ADP Receptors and Clinical Bleeding Disorders

Cattaneo, Marco
Gachet, Christian

From the Angelo Bianchi Bonomi Hemophilia and Thrombosis Center (M.C.), IRCCS Ospedale Maggiore, University of Milano, Milano, Italy, and INSERM U.311 (C.G.), Etablissement de Transfusion Sanguine de Strasbourg, Strasbourg, France.

Received February 8, 1999; revision accepted March 11, 1999.

Correspondence to Marco Cattaneo, MD, Hemophilia and Thrombosis Center, University of Milano, Via Pace 9, 20122 Milano, Italy. E-mail [email protected]

Arteriosclerosis, Thrombosis, & Vascular Biology 19(10):p 2281-2285, October 1999.

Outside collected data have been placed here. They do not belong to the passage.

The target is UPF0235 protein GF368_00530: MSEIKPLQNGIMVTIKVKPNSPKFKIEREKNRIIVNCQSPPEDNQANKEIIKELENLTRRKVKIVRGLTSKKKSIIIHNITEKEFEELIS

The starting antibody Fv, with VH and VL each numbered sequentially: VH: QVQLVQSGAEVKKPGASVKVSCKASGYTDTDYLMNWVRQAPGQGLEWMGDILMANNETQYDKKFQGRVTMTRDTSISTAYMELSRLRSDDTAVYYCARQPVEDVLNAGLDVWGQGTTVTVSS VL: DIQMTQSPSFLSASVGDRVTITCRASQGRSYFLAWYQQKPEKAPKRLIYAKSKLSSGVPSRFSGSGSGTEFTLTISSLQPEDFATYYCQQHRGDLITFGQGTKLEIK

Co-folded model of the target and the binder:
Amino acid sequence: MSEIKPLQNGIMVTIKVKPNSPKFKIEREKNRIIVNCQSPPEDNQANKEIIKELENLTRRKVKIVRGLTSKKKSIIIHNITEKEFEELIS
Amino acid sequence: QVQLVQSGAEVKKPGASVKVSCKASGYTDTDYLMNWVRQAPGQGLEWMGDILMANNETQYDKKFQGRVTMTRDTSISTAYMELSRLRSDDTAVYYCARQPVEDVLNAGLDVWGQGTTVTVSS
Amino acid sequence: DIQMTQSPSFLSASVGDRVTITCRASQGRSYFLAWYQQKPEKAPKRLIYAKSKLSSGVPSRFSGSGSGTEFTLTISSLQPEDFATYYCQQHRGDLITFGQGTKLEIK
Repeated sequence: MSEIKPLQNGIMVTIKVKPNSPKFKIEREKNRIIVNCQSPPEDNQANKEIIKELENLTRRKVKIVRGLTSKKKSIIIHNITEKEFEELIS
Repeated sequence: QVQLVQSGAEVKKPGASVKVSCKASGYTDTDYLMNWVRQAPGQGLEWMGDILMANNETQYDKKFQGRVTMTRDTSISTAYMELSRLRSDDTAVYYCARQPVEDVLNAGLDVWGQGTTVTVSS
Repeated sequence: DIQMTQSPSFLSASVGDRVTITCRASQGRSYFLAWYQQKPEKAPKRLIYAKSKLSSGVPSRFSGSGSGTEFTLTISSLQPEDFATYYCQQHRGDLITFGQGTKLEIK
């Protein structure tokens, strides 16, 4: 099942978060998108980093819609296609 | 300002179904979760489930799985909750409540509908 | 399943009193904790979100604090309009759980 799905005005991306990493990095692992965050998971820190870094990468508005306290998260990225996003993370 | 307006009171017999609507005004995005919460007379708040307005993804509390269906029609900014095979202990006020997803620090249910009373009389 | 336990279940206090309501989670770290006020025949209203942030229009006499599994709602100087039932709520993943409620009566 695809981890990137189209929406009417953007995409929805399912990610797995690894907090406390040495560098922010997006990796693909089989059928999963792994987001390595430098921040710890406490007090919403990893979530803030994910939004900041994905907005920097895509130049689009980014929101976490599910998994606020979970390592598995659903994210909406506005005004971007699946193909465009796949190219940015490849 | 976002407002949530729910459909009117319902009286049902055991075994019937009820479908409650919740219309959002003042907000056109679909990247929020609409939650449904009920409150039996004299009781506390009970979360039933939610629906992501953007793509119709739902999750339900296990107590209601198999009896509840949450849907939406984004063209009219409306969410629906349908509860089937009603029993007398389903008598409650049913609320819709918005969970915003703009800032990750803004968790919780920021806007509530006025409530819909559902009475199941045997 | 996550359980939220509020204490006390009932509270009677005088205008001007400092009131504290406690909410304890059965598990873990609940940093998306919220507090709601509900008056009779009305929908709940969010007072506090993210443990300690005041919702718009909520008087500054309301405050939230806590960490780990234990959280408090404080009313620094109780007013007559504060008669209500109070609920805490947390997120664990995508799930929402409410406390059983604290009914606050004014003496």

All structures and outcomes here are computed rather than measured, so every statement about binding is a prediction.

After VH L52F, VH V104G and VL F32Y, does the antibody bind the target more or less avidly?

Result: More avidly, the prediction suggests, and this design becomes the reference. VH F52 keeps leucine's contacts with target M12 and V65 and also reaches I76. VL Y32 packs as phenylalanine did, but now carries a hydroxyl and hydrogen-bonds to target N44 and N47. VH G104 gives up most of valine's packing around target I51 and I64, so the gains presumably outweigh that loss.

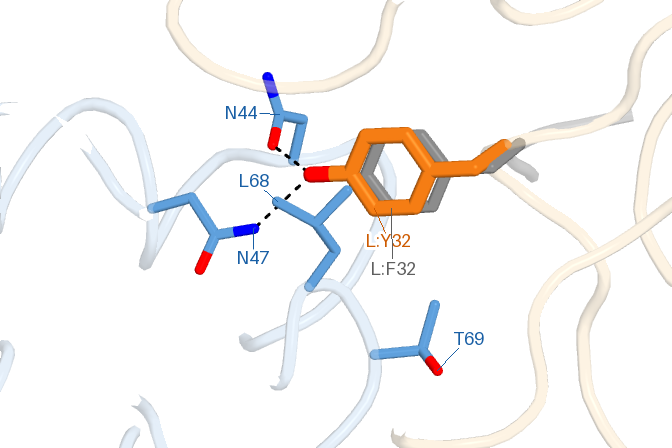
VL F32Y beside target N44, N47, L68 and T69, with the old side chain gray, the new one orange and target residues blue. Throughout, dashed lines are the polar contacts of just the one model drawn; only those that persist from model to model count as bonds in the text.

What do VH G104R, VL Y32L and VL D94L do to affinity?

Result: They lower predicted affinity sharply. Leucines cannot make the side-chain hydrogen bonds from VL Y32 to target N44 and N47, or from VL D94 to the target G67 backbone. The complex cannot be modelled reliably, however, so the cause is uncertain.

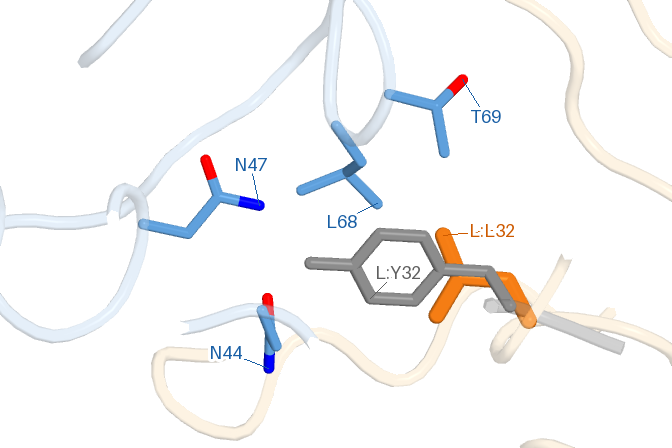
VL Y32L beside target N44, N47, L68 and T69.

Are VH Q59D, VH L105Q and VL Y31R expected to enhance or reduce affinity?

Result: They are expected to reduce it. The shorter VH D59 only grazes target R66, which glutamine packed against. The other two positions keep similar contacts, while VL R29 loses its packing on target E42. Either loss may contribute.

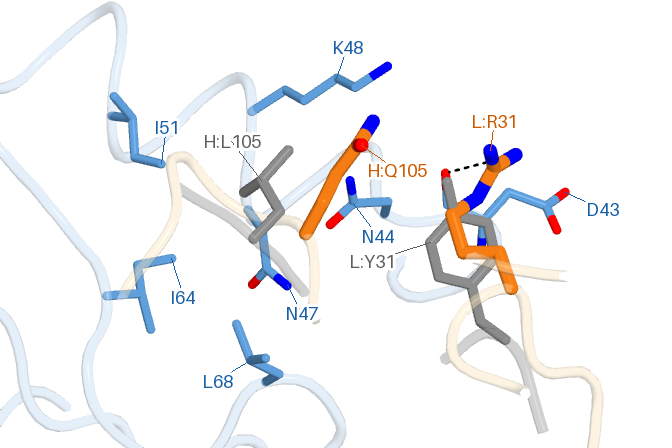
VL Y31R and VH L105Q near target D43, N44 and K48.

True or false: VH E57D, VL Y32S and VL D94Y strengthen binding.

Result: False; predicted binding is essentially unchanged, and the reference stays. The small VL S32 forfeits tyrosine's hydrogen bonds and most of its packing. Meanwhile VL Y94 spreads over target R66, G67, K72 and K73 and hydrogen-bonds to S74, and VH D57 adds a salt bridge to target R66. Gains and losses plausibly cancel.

ADP plays a key role in hemostasis and thrombosis. Despite its early identification in 1961 as the first known aggregating agent, the molecular basis of ADP-induced platelet activation is only beginning to be understood. The present review proposes a model of 3 purinergic receptors contributing separately to the complex process of ADP-induced platelet aggregation: the P2X₁ ionotropic receptor, responsible for rapid influx of ionized calcium into the cytosol; the P2Y₁ metabotropic receptor, responsible for mobilization of ionized calcium from internal stores, which initiates aggregation; and an as-yet-unidentified P2Y receptor coupled to G_αi2, which is essential for the full aggregation response to ADP. It is probable that this as-yet-unidentified receptor is the molecular target of the ADP-selective antiaggregating drugs ticlopidine and clopidogrel. In addition, it is probably defective in patients with a bleeding diathesis that is characterized by selective impairment of platelet responses to ADP.